What to do: Reproduce the records below exactly, leaving their images out.
====================
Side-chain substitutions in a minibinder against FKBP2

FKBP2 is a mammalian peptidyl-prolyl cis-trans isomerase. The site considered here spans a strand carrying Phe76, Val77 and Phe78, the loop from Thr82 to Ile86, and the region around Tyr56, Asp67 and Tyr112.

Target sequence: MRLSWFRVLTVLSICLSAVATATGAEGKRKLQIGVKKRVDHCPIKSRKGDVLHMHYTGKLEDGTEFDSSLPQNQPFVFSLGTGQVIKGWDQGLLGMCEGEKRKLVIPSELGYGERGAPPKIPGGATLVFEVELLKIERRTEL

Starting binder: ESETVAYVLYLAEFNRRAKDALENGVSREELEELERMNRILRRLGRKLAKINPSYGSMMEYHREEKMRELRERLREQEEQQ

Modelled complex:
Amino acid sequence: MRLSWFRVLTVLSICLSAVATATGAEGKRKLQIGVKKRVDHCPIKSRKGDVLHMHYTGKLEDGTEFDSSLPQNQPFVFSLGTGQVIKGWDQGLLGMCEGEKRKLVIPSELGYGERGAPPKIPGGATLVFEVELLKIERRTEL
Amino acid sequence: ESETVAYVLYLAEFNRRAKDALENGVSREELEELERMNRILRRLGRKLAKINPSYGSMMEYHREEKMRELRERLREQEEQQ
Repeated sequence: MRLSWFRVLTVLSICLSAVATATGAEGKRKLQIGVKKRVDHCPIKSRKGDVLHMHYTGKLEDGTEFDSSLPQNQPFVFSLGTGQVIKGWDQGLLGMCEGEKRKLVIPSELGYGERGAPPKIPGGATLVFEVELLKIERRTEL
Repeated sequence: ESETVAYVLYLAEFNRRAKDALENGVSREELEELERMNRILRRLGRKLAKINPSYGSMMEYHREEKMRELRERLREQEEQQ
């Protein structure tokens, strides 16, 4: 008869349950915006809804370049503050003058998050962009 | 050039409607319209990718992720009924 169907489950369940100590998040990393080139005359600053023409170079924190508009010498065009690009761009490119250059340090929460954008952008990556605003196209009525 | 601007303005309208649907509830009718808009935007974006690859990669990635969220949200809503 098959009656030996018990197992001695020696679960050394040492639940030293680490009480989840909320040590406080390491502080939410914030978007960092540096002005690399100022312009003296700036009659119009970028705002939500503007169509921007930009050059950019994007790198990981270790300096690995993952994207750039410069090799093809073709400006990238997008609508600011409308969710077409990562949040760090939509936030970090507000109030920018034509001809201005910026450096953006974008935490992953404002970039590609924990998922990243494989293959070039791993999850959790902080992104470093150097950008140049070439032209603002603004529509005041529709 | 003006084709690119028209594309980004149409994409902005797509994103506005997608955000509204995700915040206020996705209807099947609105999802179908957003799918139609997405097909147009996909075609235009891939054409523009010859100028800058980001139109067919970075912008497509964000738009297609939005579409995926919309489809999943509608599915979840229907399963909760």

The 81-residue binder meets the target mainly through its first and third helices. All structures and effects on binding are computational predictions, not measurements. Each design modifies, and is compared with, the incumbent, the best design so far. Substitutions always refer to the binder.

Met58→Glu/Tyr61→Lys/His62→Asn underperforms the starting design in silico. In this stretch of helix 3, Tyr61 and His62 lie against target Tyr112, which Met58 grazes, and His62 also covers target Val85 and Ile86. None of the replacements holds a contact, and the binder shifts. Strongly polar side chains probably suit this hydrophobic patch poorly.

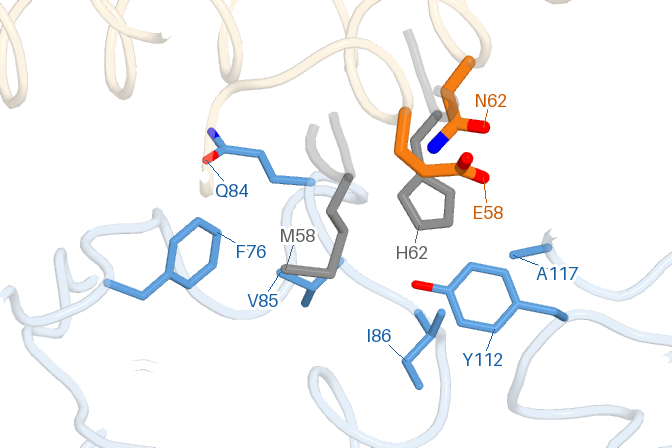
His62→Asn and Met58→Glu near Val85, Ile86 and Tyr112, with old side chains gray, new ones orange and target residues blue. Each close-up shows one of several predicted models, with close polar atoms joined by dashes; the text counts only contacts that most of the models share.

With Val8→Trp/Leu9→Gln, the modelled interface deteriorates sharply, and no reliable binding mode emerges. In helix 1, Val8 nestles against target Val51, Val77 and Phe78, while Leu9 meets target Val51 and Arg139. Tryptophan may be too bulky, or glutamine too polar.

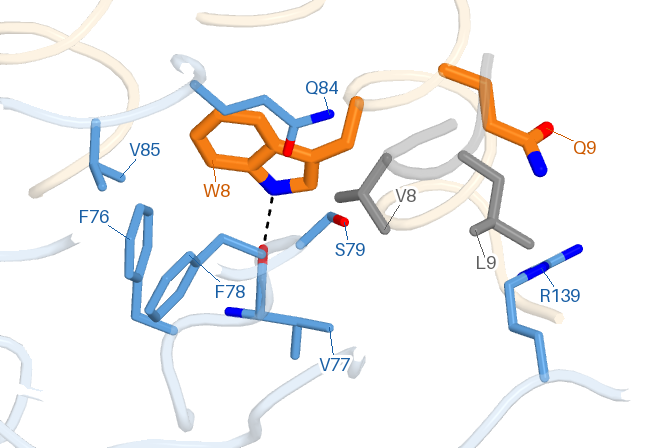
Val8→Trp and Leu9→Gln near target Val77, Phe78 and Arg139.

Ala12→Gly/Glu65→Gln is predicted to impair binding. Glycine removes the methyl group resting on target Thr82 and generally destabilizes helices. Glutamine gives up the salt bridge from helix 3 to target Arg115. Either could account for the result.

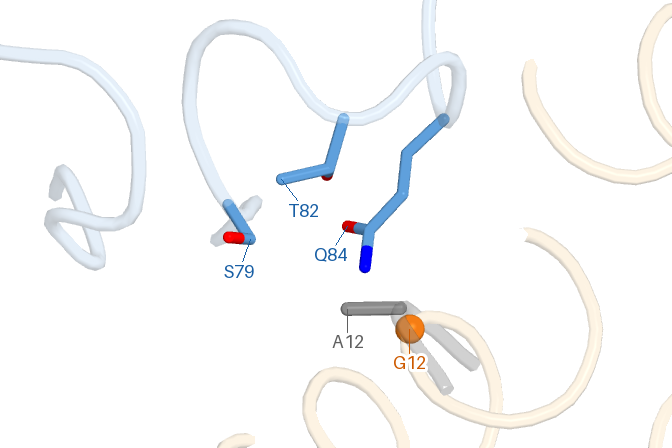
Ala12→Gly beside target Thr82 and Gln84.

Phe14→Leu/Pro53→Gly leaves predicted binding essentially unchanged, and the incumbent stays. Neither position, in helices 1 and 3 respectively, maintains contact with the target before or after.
====================
Output:
Side-chain substitutions in a minibinder against FKBP2

FKBP2 is a mammalian peptidyl-prolyl cis-trans isomerase. The site considered here spans a strand carrying Phe76, Val77 and Phe78, the loop from Thr82 to Ile86, and the region around Tyr56, Asp67 and Tyr112.

Target sequence: MRLSWFRVLTVLSICLSAVATATGAEGKRKLQIGVKKRVDHCPIKSRKGDVLHMHYTGKLEDGTEFDSSLPQNQPFVFSLGTGQVIKGWDQGLLGMCEGEKRKLVIPSELGYGERGAPPKIPGGATLVFEVELLKIERRTEL

Starting binder: ESETVAYVLYLAEFNRRAKDALENGVSREELEELERMNRILRRLGRKLAKINPSYGSMMEYHREEKMRELRERLREQEEQQ

Modelled complex:
Amino acid sequence: MRLSWFRVLTVLSICLSAVATATGAEGKRKLQIGVKKRVDHCPIKSRKGDVLHMHYTGKLEDGTEFDSSLPQNQPFVFSLGTGQVIKGWDQGLLGMCEGEKRKLVIPSELGYGERGAPPKIPGGATLVFEVELLKIERRTEL
Amino acid sequence: ESETVAYVLYLAEFNRRAKDALENGVSREELEELERMNRILRRLGRKLAKINPSYGSMMEYHREEKMRELRERLREQEEQQ
Repeated sequence: MRLSWFRVLTVLSICLSAVATATGAEGKRKLQIGVKKRVDHCPIKSRKGDVLHMHYTGKLEDGTEFDSSLPQNQPFVFSLGTGQVIKGWDQGLLGMCEGEKRKLVIPSELGYGERGAPPKIPGGATLVFEVELLKIERRTEL
Repeated sequence: ESETVAYVLYLAEFNRRAKDALENGVSREELEELERMNRILRRLGRKLAKINPSYGSMMEYHREEKMRELRERLREQEEQQ
């Protein structure tokens, strides 16, 4: 008869349950915006809804370049503050003058998050962009 | 050039409607319209990718992720009924 169907489950369940100590998040990393080139005359600053023409170079924190508009010498065009690009761009490119250059340090929460954008952008990556605003196209009525 | 601007303005309208649907509830009718808009935007974006690859990669990635969220949200809503 098959009656030996018990197992001695020696679960050394040492639940030293680490009480989840909320040590406080390491502080939410914030978007960092540096002005690399100022312009003296700036009659119009970028705002939500503007169509921007930009050059950019994007790198990981270790300096690995993952994207750039410069090799093809073709400006990238997008609508600011409308969710077409990562949040760090939509936030970090507000109030920018034509001809201005910026450096953006974008935490992953404002970039590609924990998922990243494989293959070039791993999850959790902080992104470093150097950008140049070439032209603002603004529509005041529709 | 003006084709690119028209594309980004149409994409902005797509994103506005997608955000509204995700915040206020996705209807099947609105999802179908957003799918139609997405097909147009996909075609235009891939054409523009010859100028800058980001139109067919970075912008497509964000738009297609939005579409995926919309489809999943509608599915979840229907399963909760």

The 81-residue binder meets the target mainly through its first and third helices. All structures and effects on binding are computational predictions, not measurements. Each design modifies, and is compared with, the incumbent, the best design so far. Substitutions always refer to the binder.

Met58→Glu/Tyr61→Lys/His62→Asn underperforms the starting design in silico. In this stretch of helix 3, Tyr61 and His62 lie against target Tyr112, which Met58 grazes, and His62 also covers target Val85 and Ile86. None of the replacements holds a contact, and the binder shifts. Strongly polar side chains probably suit this hydrophobic patch poorly.

His62→Asn and Met58→Glu near Val85, Ile86 and Tyr112, with old side chains gray, new ones orange and target residues blue. Each close-up shows one of several predicted models, with close polar atoms joined by dashes; the text counts only contacts that most of the models share.

With Val8→Trp/Leu9→Gln, the modelled interface deteriorates sharply, and no reliable binding mode emerges. In helix 1, Val8 nestles against target Val51, Val77 and Phe78, while Leu9 meets target Val51 and Arg139. Tryptophan may be too bulky, or glutamine too polar.

Val8→Trp and Leu9→Gln near target Val77, Phe78 and Arg139.

Ala12→Gly/Glu65→Gln is predicted to impair binding. Glycine removes the methyl group resting on target Thr82 and generally destabilizes helices. Glutamine gives up the salt bridge from helix 3 to target Arg115. Either could account for the result.

Ala12→Gly beside target Thr82 and Gln84.

Phe14→Leu/Pro53→Gly leaves predicted binding essentially unchanged, and the incumbent stays. Neither position, in helices 1 and 3 respectively, maintains contact with the target before or after.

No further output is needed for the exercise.